◆ Exercise instructions:
Among the entries below, how many lines contain the string "laid"? Reply with that number alone.

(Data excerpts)
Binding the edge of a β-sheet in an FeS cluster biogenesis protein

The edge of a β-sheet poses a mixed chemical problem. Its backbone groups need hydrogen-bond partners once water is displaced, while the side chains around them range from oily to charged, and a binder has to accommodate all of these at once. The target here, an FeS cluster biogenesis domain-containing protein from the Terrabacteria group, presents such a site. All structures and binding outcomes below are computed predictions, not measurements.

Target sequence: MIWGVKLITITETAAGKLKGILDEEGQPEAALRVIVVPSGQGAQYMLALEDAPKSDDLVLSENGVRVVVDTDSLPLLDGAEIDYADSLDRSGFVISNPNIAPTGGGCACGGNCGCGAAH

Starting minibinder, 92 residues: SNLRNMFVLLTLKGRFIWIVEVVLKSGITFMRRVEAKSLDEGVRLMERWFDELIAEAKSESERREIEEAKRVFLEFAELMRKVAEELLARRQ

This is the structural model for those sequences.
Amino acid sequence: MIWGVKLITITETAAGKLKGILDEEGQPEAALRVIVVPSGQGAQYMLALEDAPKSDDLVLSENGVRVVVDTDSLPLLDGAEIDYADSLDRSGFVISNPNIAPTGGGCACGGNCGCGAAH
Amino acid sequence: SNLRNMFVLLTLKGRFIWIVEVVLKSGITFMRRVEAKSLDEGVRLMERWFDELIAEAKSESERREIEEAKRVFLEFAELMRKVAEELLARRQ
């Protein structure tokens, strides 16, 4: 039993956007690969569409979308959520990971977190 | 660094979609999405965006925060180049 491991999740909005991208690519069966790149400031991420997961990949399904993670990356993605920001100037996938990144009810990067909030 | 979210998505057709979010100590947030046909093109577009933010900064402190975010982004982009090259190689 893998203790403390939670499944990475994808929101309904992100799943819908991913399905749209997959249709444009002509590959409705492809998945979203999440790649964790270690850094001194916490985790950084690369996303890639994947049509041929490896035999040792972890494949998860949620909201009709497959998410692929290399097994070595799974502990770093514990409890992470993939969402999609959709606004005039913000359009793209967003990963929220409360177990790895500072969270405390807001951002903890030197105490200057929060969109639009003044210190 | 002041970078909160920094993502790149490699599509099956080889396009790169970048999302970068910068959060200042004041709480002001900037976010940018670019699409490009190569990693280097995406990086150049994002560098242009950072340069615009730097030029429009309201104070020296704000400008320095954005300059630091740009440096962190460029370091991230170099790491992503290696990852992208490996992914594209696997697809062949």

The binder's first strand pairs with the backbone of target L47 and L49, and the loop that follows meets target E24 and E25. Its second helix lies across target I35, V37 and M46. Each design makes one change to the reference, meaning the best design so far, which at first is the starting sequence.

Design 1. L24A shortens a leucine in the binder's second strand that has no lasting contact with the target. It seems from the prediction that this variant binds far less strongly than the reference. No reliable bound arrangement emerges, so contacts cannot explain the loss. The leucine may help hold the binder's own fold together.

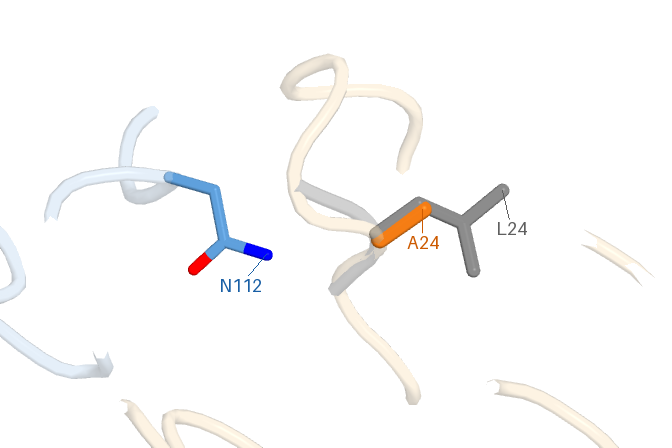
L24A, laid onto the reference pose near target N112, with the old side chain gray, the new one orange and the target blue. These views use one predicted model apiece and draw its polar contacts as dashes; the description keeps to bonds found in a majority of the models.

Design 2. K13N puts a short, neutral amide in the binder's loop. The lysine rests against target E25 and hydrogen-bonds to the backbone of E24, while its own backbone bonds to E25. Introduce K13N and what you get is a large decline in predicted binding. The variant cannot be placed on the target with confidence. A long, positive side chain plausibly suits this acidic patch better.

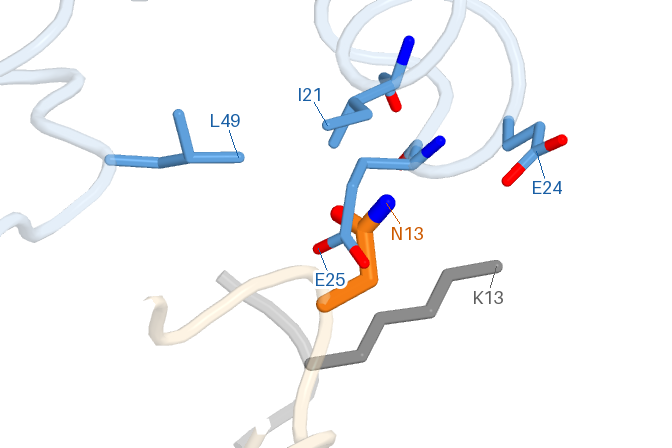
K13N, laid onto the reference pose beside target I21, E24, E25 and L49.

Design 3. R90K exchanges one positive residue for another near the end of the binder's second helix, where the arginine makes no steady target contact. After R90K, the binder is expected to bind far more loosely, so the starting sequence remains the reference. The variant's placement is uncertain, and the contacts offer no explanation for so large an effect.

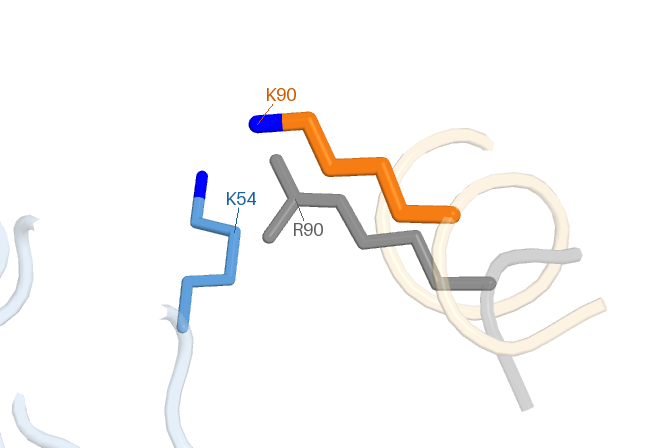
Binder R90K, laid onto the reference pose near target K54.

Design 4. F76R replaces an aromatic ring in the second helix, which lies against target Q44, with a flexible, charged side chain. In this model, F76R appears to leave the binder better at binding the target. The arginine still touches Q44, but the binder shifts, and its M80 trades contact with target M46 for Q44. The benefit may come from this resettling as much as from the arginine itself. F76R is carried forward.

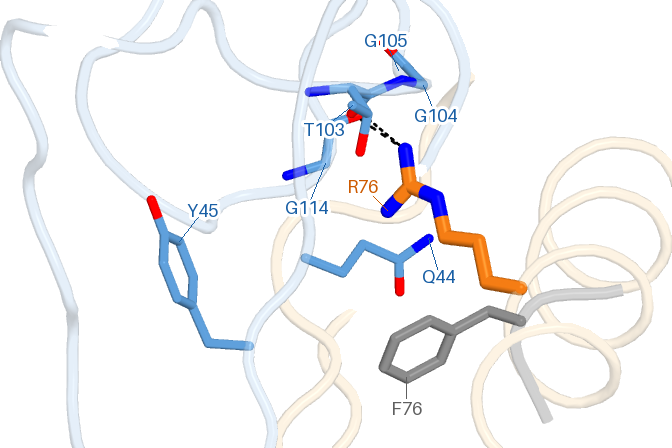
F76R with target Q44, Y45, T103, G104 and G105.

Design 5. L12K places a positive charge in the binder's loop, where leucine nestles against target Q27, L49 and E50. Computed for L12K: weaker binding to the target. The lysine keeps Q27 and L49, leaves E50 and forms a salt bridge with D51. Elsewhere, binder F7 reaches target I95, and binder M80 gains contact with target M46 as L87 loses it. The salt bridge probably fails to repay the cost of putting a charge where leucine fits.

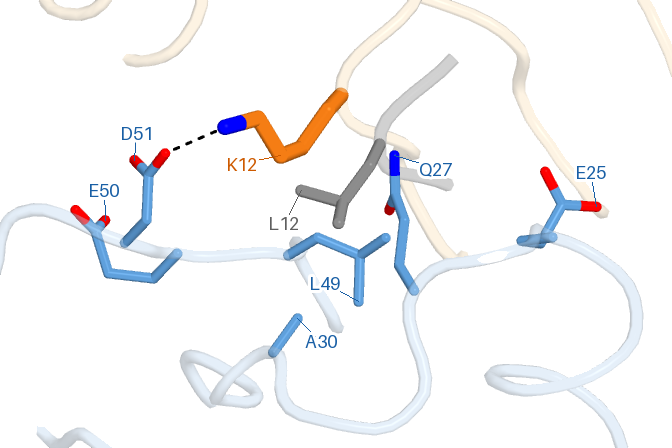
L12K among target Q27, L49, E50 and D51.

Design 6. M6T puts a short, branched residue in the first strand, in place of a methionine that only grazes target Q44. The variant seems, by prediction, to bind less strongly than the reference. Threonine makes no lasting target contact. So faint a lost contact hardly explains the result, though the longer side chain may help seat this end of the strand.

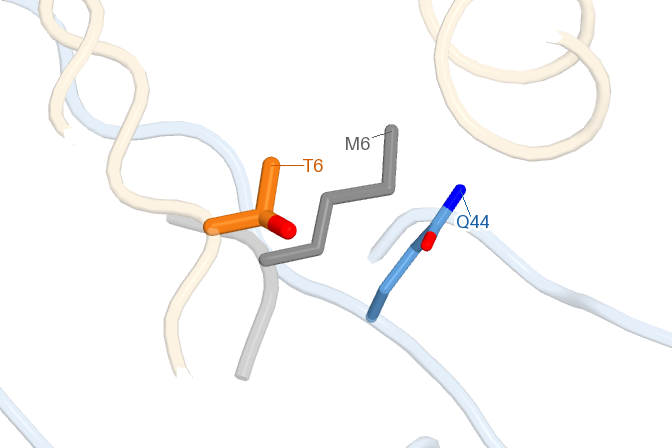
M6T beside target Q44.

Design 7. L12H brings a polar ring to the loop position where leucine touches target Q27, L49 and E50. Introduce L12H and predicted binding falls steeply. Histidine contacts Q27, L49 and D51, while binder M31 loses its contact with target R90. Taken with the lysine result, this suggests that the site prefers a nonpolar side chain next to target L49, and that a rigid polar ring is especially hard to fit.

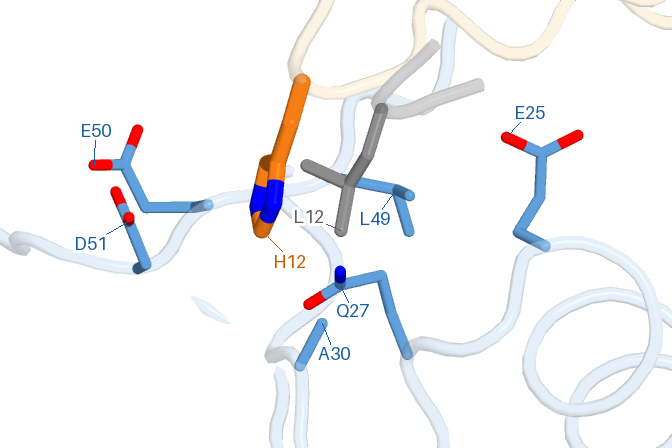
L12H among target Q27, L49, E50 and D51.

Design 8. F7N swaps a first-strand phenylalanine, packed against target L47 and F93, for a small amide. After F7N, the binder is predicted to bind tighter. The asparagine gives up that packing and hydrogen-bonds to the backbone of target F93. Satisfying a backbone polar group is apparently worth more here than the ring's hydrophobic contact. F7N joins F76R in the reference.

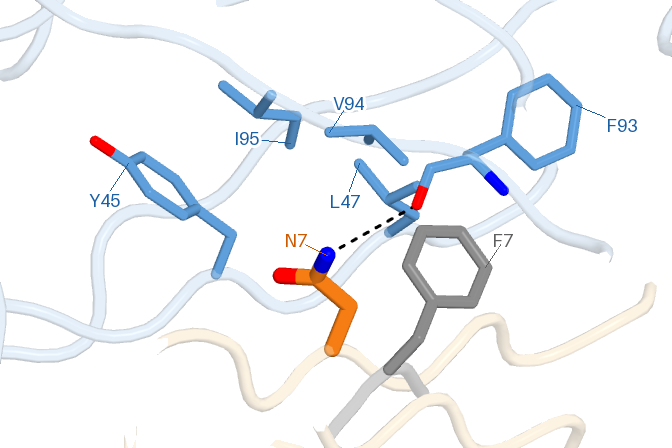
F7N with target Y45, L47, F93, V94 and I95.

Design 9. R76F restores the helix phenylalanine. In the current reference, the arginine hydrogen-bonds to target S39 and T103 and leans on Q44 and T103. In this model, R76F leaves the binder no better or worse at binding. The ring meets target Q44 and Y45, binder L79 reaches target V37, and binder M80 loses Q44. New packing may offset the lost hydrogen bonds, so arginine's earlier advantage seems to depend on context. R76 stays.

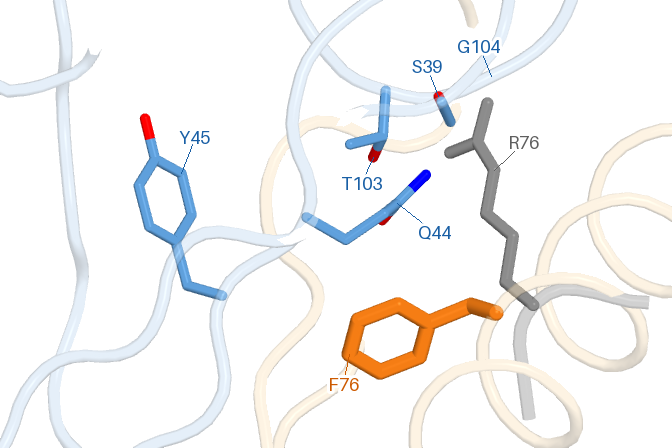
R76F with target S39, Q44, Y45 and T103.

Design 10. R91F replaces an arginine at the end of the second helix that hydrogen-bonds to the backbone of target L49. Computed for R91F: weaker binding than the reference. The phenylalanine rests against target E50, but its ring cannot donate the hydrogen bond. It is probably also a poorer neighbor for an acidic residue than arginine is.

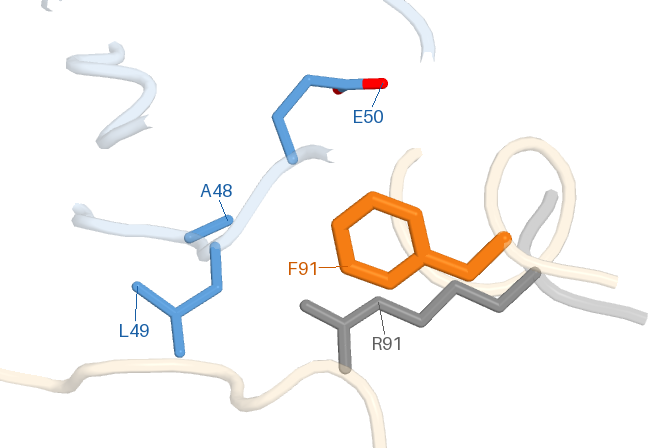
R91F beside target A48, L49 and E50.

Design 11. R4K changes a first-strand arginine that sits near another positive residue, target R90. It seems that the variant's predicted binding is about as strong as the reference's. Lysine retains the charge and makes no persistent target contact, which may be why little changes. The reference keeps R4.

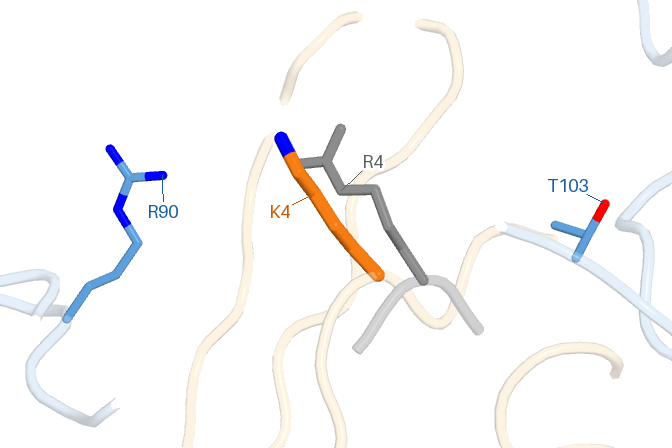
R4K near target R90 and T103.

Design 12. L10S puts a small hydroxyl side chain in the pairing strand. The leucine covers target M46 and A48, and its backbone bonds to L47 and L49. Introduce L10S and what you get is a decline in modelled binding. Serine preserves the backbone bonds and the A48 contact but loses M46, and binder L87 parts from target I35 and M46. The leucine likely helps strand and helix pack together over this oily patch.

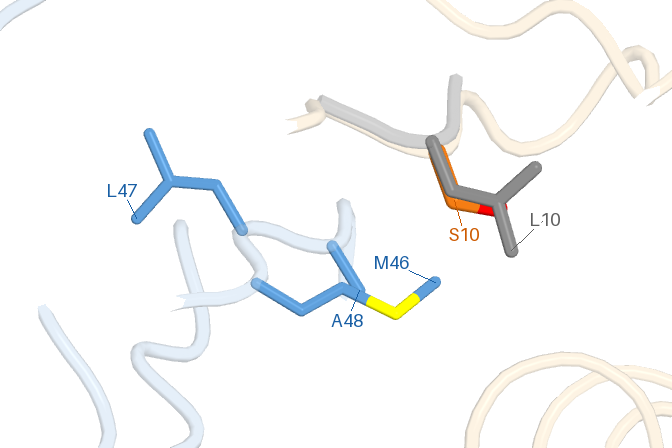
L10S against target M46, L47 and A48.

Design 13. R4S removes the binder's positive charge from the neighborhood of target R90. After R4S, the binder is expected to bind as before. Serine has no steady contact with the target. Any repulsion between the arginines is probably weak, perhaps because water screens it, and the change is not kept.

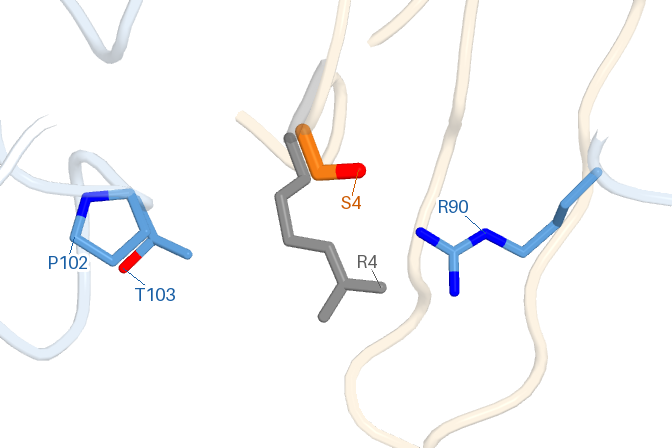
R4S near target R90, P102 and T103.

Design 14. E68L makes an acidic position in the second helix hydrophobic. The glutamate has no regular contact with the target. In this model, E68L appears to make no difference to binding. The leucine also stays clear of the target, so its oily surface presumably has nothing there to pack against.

◆ Solution for this task:
3